--- What is being asked ---
Identify and pull out each line of the entries in which "model" occurs.

Data section Start Marker

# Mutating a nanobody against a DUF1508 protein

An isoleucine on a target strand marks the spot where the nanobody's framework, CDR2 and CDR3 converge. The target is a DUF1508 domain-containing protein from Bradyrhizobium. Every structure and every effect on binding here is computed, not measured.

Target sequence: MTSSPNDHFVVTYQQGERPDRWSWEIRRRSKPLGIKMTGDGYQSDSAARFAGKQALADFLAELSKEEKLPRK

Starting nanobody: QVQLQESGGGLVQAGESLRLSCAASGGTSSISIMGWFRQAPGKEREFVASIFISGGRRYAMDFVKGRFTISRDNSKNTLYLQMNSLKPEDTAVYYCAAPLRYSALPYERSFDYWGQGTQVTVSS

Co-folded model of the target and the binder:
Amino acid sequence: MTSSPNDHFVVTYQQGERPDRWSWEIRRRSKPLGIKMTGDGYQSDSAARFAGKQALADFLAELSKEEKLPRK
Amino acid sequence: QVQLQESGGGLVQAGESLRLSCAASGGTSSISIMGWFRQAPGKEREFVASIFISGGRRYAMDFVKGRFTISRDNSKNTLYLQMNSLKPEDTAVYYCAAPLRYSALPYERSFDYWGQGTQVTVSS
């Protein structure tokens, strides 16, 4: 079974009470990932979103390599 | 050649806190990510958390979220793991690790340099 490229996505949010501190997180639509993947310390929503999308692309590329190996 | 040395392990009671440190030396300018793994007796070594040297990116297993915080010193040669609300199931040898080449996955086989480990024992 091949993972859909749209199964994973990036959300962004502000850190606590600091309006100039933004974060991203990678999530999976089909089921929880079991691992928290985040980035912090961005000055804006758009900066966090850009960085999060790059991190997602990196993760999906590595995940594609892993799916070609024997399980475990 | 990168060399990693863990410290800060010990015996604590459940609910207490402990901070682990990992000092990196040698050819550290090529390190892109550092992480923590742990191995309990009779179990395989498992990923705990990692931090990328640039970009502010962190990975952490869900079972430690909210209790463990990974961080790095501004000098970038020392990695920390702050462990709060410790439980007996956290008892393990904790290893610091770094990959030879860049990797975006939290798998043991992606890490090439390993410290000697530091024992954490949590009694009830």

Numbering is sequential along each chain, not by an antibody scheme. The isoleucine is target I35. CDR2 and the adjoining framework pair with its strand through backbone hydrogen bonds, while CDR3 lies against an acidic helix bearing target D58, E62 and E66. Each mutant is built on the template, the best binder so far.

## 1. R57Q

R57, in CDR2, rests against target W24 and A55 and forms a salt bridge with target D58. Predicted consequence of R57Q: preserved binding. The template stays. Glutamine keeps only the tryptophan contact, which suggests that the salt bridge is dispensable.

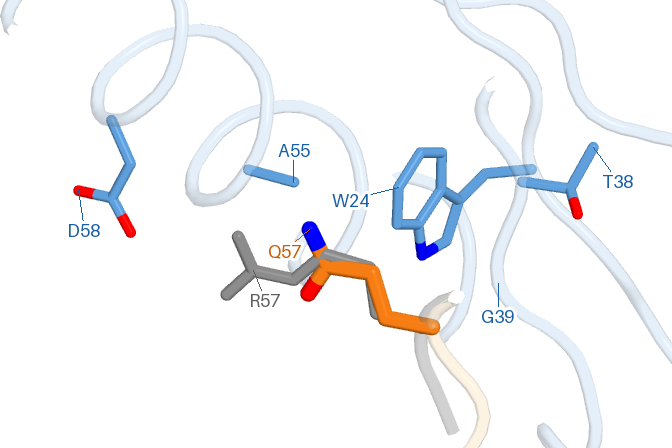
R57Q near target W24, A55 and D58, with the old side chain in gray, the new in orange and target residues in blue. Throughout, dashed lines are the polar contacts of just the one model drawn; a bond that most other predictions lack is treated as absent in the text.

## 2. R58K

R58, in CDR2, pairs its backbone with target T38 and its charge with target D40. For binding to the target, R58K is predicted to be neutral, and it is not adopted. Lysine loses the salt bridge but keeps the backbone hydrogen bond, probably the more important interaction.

Data section End Marker

--- Solution for this task ---
Co-folded model of the target and the binder:
R57Q near target W24, A55 and D58, with the old side chain in gray, the new in orange and target residues in blue. Throughout, dashed lines are the polar contacts of just the one model drawn; a bond that most other predictions lack is treated as absent in the text.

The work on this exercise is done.